I thank the noble Baronesses, Lady Pitkeathley, Lady Hollins and Lady Manzoor, for adding their names to this amendment and I am grateful for the contribution from the noble Baroness, Lady Manzoor. I appreciate that the Minister is under great pressure to achieve all the cuts envisaged in the Bill, but I hope that he can recognise the absolute reasonableness of this amendment.
My Lords, I shall speak to Amendment 56, which is in my name. Its purpose is to require Jobcentre Plus staff who are drawing up the claimant commitment to specifically address whether the claimant has a long-term health condition or impairment and, if so, what reasonable adjustments are required.
I believe that this amendment is necessary. It may be assumed that, if someone is claiming JSA or its equivalent in universal credit, they do not have a long-term health condition or impairment that affects their day-to-day functioning and limits their jobseeking. However, the descriptors for the work capability assessment to decide whether someone is fit for work mean that many people whose day-to-day functioning is quite significantly affected are found fit for work and have no other option but to claim JSA or the equivalent in universal credit. They may have considerable limitations on the ways in which they can job search. For example, someone in their late 50s who has emphysema and can walk only 100 metres is likely to be found fit for work but, if they live a mile away from the nearest computer that they can use or a mile away from the nearest bus stop, they are likely to have considerable difficulties in logging on to jobmatch or in going to the jobcentre.
When that is not taken into account in their claimant commitment, sick and disabled people find themselves being sanctioned because they have not been able to comply with the conditionality. One client of Citizens Advice had a knee injury and was awaiting surgery to reconstruct the knee. He was attending frequent appointments with a physiotherapist at the hospital. He also had a mental health condition and had been having suicidal thoughts, so he also had regular appointments with a psychologist. His WCA found him fit for work, and he claimed JSA while appealing this decision. His job coach told him that he had to sign on weekly. His ex-wife had to take him each week, otherwise he would not have been able to get there. His job coach then decided that he would have to come in every day. He explained again about his knee problem but was warned that if he did not come in he would be sanctioned.

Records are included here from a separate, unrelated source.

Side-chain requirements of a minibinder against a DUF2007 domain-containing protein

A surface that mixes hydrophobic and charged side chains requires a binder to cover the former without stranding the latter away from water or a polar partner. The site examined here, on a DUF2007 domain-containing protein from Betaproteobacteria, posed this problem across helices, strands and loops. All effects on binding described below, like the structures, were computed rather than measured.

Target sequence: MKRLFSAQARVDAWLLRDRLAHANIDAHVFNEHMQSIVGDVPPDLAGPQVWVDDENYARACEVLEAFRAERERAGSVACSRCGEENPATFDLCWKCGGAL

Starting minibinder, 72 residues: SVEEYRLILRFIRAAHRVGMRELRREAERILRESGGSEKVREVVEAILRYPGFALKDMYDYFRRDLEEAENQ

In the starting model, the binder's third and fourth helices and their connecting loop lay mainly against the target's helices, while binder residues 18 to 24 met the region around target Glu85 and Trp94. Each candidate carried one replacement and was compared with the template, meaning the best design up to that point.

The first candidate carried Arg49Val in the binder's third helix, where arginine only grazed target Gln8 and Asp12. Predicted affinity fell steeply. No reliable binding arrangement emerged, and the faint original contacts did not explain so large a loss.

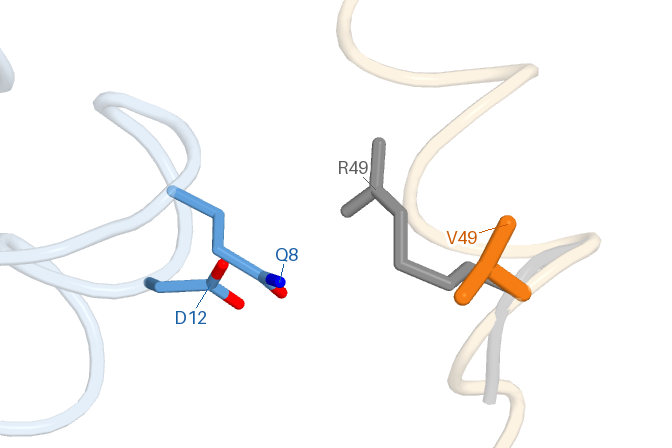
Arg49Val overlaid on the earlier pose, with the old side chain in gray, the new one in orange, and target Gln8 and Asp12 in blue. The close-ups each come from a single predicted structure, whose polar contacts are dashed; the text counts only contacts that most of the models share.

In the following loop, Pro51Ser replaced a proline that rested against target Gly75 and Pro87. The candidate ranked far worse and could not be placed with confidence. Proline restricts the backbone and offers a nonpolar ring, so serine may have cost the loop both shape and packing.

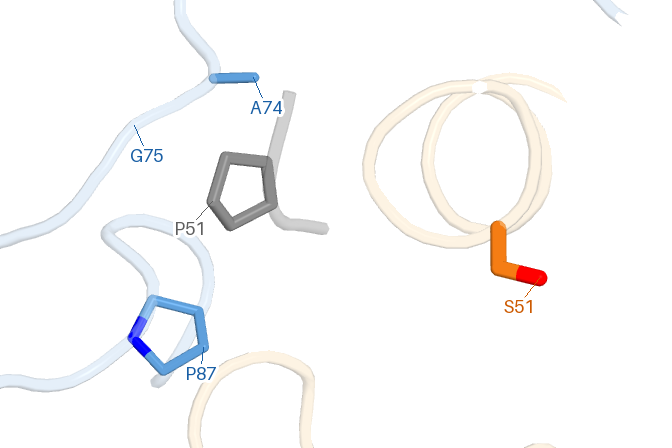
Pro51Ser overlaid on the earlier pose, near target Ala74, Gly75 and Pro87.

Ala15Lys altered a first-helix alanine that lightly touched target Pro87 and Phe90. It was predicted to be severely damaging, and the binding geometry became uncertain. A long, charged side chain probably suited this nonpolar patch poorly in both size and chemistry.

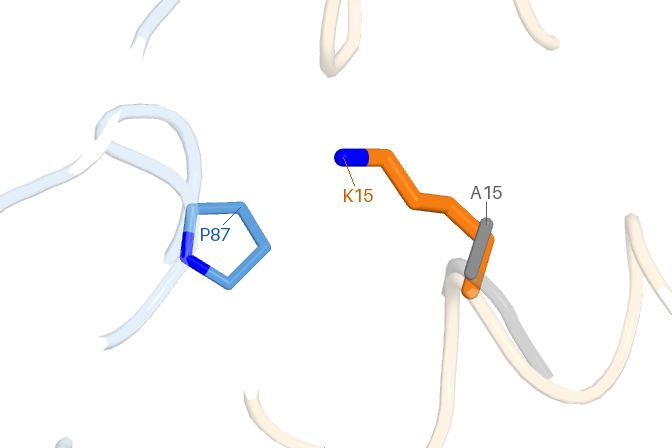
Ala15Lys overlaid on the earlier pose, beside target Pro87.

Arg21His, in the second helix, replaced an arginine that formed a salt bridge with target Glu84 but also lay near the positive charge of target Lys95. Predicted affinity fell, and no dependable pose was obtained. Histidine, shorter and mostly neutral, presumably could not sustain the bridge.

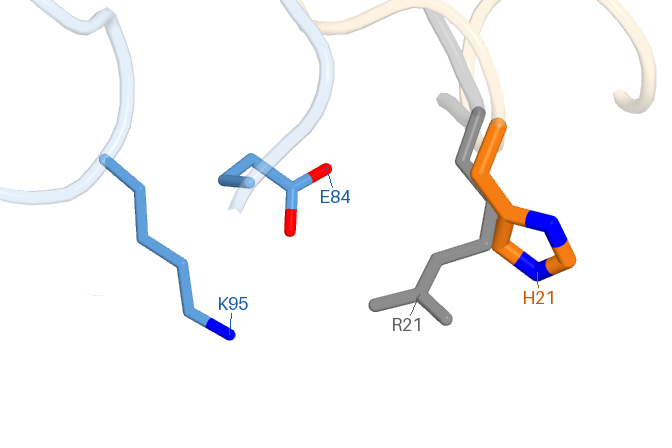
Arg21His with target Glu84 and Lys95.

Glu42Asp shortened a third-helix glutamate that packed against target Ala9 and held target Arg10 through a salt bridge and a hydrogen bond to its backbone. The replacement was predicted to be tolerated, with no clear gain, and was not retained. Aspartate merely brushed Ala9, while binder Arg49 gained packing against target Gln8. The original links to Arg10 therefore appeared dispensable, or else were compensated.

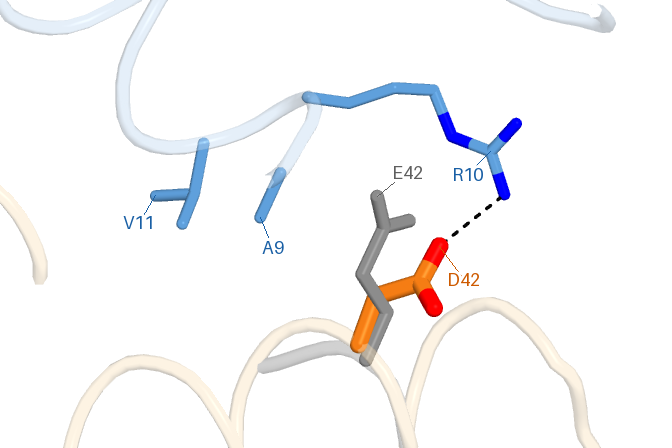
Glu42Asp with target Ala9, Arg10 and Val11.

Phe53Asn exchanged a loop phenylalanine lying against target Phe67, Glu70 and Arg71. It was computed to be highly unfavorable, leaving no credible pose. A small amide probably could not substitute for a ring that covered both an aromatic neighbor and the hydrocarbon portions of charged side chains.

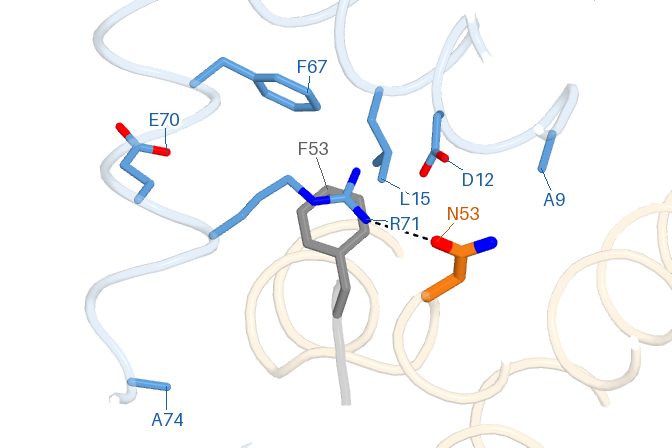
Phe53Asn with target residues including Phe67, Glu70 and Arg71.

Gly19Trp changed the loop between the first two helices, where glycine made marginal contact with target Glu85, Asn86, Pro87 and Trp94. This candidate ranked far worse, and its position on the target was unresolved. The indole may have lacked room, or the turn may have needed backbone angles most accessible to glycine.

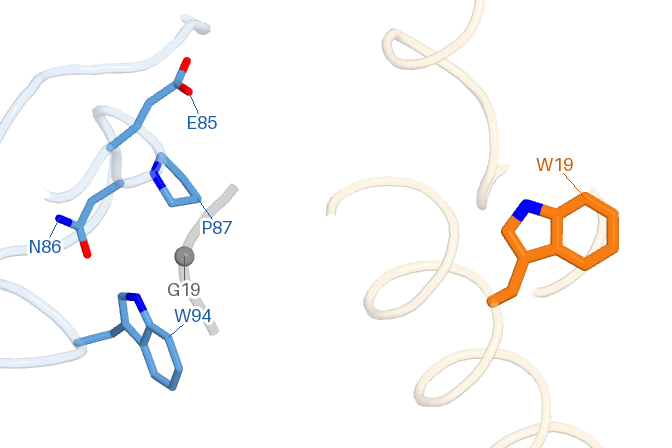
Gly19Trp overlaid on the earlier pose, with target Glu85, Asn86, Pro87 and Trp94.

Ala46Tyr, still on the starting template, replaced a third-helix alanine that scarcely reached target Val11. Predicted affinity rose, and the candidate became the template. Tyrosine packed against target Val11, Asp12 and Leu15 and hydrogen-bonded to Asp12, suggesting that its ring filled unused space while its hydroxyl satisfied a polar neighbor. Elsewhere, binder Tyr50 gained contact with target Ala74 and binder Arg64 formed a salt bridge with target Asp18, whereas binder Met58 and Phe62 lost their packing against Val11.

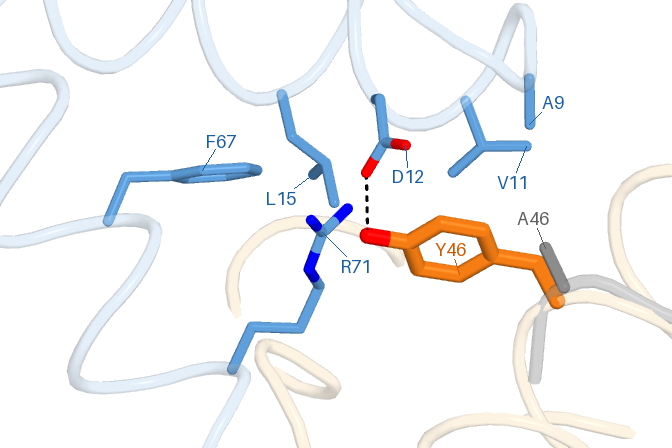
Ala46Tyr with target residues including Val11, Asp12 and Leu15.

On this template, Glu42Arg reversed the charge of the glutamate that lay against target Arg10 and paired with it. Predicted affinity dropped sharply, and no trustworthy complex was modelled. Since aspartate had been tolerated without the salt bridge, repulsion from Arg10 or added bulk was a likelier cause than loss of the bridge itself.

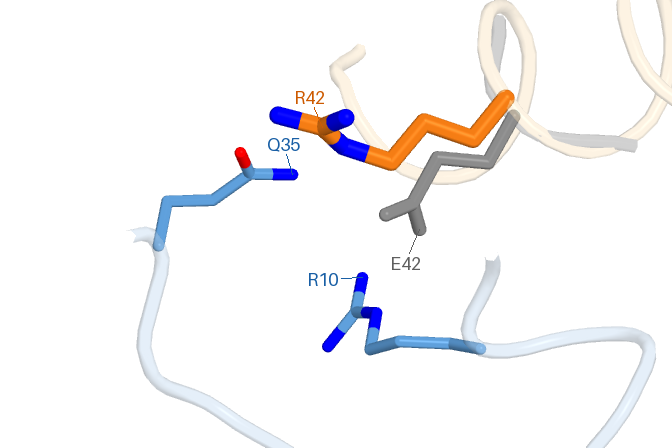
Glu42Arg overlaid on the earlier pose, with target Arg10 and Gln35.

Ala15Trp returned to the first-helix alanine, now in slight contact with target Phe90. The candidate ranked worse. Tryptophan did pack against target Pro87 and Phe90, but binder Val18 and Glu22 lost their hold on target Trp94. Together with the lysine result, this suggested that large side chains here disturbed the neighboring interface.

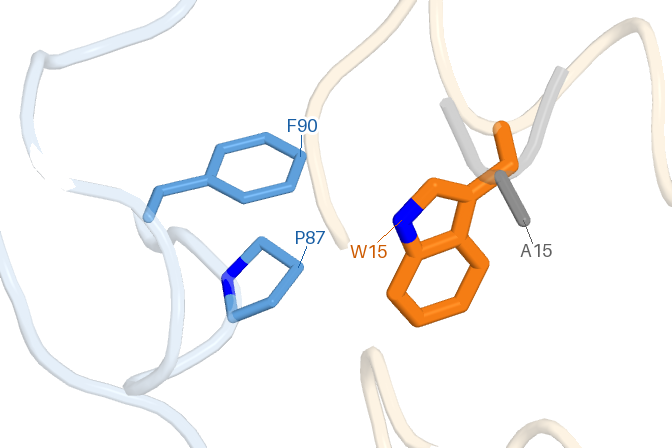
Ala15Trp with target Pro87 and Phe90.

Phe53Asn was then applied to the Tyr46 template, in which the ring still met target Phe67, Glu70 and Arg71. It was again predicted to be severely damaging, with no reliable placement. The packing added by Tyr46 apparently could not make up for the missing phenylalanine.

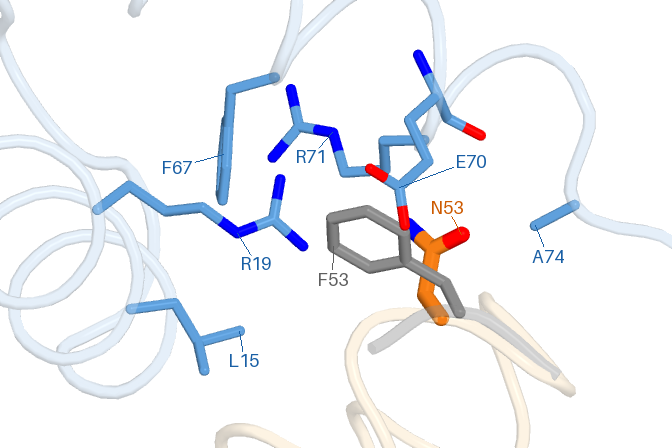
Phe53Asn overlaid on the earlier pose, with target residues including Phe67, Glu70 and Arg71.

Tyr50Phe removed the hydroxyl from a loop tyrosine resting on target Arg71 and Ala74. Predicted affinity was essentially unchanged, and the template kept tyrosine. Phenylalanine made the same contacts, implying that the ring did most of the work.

At that point his ex-wife, who had brought him, could see that he was really struggling with his anger and agreed with him that he should leave, despite realising that this would mean he would be sanctioned. Part of his mental health condition was that he was having anger management issues. He was not sanctioned because, before this could happen, the adviser managed to get the decision-maker to accelerate the reconsideration. The fit-for-work decision was overturned and he was placed in the support group.